Aku langsung mencari foto itu dalam tas. Dua foto yang kutemukan dalam box coklat bulan lalu.

"Nih, coba liat deh, Dit. Ini mirip gue, kan?"

"Iya."

Mimik Adit berubah memerah, bibir dalamnya digigit dan kakinya bergeser-geser tak tenang.

"Lo kenapa?" Tanyaku.

"Nggak. Mm gini Zarra. Gue gak bisa nutup-nutupin sesuatu. Lo tau itu kan?"

"Iya. Terus?"

"Gue bakal bantu lo cari tahu siapa anak itu. Tapi gue gak bisa nyeritain to the point."

"Maksud lo apa sih? Gue butuh kejelasan, Dit."

"Ok, Zarra. Nanti semuanya bakal jelas. Cuma, jangan saat ini, belum waktunya. Lo sendiri ke sini antara perasaan kangen sama Marc dan lo takut ketemu dia.

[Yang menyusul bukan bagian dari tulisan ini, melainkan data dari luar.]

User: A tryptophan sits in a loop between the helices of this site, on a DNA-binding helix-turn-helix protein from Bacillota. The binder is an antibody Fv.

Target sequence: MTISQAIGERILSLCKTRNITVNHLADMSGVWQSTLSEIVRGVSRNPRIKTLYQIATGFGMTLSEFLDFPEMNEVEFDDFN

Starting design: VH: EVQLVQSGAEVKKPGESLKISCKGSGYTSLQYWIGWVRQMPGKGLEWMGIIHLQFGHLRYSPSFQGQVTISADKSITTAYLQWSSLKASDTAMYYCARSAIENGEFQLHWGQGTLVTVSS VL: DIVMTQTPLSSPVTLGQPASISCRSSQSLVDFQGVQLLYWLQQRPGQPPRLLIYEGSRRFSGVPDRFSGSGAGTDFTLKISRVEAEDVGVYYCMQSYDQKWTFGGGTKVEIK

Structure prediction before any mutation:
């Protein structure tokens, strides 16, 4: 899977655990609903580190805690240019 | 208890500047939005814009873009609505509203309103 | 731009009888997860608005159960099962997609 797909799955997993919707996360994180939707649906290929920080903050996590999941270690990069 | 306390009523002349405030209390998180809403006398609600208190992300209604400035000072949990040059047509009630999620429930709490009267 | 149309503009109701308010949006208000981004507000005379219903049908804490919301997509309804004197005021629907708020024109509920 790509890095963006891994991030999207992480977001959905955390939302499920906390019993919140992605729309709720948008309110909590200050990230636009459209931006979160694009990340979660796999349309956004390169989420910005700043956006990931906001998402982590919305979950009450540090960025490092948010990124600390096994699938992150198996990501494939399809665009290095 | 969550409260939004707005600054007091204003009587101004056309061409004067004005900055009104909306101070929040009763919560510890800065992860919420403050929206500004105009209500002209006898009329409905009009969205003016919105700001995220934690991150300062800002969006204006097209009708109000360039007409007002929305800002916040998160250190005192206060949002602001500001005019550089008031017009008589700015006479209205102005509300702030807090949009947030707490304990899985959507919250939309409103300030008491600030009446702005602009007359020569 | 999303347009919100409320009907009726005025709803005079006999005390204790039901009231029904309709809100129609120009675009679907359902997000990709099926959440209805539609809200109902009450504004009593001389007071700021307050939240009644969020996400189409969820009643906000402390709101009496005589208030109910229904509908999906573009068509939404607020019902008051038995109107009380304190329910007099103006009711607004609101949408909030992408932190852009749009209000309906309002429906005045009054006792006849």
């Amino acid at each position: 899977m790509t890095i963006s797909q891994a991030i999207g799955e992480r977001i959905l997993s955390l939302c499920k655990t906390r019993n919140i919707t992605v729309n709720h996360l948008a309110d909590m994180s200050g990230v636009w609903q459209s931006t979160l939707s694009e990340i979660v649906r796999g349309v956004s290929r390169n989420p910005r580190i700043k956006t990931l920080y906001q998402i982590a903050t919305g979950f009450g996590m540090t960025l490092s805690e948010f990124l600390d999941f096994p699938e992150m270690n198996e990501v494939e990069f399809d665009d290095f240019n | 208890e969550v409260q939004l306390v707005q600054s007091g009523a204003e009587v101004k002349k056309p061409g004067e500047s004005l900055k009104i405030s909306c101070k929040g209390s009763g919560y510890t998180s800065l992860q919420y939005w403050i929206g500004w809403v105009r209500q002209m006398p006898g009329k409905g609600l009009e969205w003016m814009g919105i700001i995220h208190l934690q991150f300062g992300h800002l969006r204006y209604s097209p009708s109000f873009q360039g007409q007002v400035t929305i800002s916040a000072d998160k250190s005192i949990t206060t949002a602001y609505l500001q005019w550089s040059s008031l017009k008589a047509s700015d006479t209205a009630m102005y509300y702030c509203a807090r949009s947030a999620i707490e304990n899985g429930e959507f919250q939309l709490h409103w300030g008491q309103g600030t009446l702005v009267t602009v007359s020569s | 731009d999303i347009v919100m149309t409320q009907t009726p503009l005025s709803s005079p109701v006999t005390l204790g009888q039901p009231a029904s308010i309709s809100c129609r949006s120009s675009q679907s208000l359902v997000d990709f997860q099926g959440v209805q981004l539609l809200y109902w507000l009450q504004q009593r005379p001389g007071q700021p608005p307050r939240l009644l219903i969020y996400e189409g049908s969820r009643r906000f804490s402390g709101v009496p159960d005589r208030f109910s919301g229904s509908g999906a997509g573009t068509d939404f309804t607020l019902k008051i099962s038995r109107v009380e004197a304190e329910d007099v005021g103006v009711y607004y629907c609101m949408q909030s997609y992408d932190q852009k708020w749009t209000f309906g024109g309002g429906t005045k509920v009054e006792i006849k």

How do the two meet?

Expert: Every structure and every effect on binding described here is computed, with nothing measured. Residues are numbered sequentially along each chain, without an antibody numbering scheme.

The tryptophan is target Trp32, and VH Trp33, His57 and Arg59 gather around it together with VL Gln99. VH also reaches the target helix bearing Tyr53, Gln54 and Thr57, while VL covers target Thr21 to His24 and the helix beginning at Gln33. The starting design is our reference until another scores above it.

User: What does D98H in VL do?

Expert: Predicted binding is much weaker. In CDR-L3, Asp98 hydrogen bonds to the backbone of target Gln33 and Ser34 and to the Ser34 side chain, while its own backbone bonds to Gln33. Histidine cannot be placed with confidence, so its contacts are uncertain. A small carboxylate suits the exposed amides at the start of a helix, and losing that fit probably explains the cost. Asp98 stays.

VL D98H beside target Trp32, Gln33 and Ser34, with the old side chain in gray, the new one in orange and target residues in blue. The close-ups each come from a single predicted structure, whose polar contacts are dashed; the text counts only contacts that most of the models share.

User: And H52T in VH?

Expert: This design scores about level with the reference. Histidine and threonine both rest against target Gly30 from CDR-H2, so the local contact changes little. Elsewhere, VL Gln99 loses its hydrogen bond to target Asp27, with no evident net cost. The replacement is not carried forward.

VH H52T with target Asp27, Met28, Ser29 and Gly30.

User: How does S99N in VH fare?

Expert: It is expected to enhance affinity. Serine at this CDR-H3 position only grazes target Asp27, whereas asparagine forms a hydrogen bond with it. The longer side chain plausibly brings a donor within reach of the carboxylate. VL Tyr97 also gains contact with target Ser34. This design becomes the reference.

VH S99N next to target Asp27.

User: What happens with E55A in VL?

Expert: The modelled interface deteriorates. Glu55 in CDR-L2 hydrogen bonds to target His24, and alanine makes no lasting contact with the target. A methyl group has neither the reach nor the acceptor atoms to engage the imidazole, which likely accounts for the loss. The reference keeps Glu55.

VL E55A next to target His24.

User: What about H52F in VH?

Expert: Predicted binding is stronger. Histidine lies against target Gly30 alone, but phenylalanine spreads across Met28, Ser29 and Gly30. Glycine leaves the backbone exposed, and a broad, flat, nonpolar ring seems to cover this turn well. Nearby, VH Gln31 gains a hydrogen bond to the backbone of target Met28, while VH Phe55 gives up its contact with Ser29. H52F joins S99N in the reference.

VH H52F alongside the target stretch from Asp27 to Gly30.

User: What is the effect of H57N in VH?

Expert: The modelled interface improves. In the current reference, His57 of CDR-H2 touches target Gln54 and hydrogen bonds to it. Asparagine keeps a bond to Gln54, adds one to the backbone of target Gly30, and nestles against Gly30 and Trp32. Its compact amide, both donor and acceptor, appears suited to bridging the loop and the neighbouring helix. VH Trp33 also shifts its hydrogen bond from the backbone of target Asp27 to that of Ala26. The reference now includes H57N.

Ya kan?"

"Lo tau dari mana?"

"Keliatan, Zarra. Gue bisa baca kegelisahan lo dan sekarang gue tau akar masalahnya ya foto itu."

"Tapi, gue sendiri gatau kenapa takut ketemu dia padahal gue kangen dia. Gue ngerasa ada rasa sakit yang gatau asalnya dari mana. Lo tahu kan gue sayang sama Marc dan gue ngerasa cemburu sama anak kecil di foto itu tapi dia kan cuma anak kecil, ngapain gue cemburu. Dit, gue tuh bodoh Dit, bodoh! Dan jawab pertanyaan gue ini, di foto yang ini apa laki-laki itu ayah gue?"

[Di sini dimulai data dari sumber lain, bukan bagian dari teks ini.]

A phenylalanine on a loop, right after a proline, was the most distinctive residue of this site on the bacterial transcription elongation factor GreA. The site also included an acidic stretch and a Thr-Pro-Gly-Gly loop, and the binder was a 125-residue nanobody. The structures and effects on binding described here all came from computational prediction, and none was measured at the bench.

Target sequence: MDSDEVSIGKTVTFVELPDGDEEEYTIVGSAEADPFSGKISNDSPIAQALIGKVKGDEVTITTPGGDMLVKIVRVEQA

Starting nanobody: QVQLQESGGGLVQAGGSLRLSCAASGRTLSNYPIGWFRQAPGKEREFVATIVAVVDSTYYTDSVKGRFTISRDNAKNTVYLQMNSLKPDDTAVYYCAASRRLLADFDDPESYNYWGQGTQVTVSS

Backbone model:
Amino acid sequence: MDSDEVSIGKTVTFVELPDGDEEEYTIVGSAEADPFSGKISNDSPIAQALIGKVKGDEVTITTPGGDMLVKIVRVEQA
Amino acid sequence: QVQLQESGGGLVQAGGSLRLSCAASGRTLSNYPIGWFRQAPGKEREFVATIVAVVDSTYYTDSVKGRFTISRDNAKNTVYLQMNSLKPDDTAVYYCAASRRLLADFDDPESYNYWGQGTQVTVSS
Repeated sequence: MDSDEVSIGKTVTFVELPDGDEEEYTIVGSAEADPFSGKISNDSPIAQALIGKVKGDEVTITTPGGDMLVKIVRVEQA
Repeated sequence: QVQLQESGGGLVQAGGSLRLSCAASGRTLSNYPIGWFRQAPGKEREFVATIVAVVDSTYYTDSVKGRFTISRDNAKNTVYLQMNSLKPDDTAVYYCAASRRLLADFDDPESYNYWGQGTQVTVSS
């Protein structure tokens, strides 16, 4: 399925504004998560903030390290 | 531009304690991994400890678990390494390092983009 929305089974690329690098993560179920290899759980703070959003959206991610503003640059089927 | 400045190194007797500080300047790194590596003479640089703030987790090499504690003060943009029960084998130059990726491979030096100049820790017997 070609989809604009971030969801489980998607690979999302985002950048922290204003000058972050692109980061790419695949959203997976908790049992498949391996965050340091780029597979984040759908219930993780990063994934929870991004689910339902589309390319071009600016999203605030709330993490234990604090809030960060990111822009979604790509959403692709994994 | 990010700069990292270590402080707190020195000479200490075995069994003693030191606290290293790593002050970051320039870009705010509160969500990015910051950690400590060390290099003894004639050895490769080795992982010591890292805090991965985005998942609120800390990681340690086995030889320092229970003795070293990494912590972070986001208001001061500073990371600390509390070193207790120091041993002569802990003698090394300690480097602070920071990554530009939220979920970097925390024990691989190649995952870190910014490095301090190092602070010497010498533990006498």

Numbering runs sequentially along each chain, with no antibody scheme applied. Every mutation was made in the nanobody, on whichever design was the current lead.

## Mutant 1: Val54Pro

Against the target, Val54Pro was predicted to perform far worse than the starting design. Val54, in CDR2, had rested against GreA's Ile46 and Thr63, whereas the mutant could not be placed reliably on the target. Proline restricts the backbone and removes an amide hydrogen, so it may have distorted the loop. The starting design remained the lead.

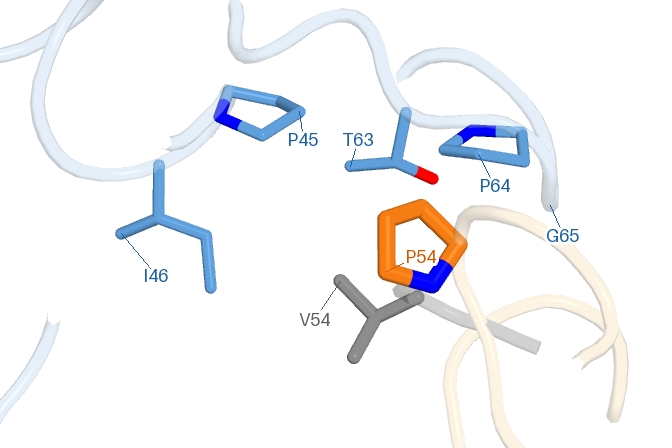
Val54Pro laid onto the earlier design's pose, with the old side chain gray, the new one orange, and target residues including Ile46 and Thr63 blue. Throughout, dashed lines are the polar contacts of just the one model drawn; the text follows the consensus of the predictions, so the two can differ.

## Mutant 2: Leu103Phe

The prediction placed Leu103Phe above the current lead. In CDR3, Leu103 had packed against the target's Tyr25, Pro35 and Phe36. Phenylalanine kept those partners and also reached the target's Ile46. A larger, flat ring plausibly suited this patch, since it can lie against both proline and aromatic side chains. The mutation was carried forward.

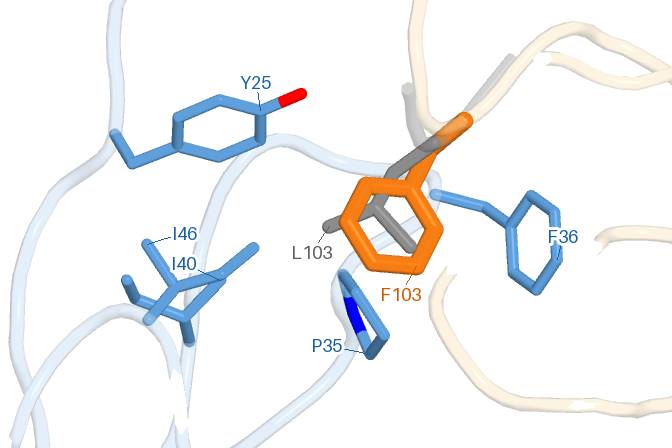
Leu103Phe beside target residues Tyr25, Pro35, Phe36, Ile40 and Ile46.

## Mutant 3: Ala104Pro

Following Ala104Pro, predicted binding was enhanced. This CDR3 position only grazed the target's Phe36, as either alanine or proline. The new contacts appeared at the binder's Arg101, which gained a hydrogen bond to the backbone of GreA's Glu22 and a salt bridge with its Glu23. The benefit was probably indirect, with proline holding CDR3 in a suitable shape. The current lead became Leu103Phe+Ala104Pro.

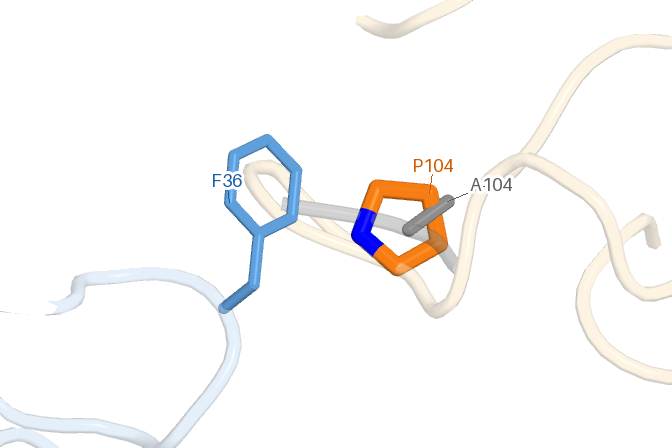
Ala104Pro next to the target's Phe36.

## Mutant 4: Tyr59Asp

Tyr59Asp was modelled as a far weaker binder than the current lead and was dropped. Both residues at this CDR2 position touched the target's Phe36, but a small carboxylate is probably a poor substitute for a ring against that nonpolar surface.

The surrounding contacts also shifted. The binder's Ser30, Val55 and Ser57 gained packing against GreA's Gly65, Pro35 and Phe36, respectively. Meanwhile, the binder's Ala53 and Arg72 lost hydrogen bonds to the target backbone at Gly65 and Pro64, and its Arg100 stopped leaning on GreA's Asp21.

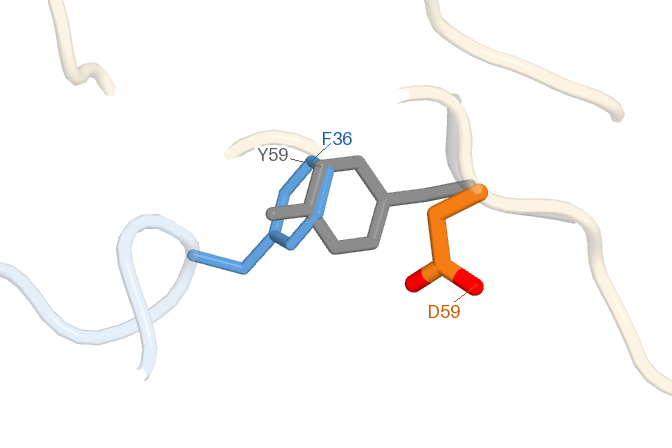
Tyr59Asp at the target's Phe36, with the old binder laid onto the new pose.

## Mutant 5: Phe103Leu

Ada diam yang cukup lama. Aku menitikan air mata bukan karena Marc tapi sosok seorang ayah. Aku belum pernah bertemu Papaku. Namun, aku yakin Papaku ada, hanya tidak di sampingku. Yang aku tahu, Papa ada di suatu tempat yang jauh. Itu yang Mama bilang setiap kali aku bertanya di mana Papa.

Aku muak dengan keadaan ini. Aku butuh jawaban dan kejelasan. Dan aku yakin ini saatnya bagiku benar-benar mencari tahu di mana keberadaan Papa.

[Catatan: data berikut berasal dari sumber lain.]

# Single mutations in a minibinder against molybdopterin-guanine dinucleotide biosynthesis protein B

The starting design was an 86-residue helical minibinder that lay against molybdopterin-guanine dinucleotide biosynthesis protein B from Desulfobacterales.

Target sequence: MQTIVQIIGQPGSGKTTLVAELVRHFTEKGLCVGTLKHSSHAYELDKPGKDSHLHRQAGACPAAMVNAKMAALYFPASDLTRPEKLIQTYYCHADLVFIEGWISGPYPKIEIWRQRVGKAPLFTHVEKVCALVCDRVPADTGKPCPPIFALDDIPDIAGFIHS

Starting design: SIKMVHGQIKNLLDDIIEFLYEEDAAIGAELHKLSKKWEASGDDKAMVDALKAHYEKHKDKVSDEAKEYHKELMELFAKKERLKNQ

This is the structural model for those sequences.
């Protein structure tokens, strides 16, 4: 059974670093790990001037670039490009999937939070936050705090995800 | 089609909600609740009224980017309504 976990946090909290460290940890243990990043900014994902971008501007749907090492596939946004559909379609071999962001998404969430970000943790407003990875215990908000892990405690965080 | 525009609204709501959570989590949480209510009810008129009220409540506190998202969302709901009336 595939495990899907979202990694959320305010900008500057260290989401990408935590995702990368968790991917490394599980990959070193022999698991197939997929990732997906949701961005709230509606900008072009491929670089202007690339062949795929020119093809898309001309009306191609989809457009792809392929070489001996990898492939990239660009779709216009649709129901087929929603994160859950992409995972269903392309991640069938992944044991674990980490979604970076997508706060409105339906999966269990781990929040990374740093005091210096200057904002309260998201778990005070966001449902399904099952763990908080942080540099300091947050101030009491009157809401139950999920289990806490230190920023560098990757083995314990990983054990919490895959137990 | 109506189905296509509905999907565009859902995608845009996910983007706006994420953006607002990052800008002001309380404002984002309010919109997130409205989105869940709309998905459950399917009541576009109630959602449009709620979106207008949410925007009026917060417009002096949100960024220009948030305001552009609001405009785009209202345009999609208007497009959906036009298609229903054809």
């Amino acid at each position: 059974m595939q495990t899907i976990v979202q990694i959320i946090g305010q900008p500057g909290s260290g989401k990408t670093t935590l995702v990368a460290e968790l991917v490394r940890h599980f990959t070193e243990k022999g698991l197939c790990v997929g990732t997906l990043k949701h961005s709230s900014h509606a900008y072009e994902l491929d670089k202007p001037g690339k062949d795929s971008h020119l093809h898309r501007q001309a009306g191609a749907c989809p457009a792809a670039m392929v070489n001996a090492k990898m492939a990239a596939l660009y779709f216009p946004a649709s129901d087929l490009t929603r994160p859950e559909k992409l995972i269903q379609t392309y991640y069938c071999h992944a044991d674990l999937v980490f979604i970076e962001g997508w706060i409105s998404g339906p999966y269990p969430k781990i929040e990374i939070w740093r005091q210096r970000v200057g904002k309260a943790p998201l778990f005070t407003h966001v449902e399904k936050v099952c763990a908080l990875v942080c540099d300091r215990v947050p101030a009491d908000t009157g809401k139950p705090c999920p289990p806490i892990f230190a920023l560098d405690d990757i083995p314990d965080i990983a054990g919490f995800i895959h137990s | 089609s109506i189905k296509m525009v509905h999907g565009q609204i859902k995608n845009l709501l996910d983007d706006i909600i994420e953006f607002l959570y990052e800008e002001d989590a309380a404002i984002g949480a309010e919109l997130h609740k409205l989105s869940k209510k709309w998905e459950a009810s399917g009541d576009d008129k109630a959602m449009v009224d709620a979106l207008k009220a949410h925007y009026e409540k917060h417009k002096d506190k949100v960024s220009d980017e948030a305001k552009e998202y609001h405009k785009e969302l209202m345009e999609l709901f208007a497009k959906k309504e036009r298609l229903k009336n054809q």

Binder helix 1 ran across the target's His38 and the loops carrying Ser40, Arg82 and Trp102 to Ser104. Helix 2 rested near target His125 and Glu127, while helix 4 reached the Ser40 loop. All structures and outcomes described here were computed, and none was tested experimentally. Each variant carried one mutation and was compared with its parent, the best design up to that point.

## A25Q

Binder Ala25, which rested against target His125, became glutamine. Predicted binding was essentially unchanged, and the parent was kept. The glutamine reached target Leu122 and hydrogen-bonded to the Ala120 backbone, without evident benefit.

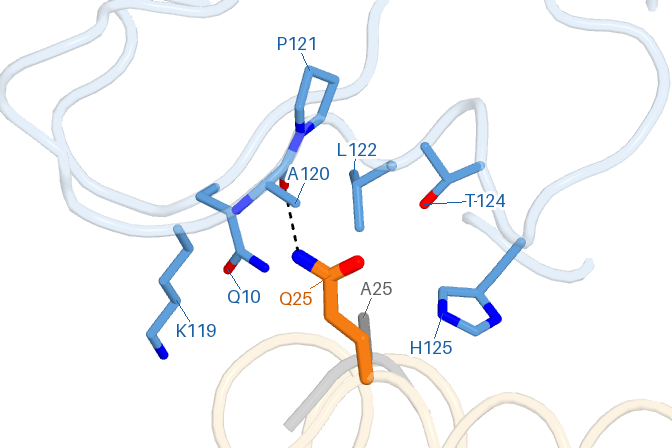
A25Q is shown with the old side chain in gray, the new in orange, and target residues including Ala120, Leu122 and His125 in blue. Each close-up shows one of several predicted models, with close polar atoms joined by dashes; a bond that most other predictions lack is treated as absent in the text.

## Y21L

Pa, aku ingin tahu Papa di mana. Aku ingin seperti teman-temanku yang lain, yang kalau pulang sekolah di jemput oleh ayah mereka. Aku ingin mencium tangan Papa saat berangkat mencari ilmu. Tapi, aku tak tahu Papa di mana. Papa, ingin rasanya sekali saja aku melihat dan memeluk Papa. Boleh kan? Aku ingin Papa hadir saat pernikahanku suatu hari nanti.

Menuliskannya dalam buku harianku mengisi kekosongan momen ini hingga aku sudah tak sabar lagi menunggu jawaban Adit. Aku tahu, Adit punya cerita tentang Papa.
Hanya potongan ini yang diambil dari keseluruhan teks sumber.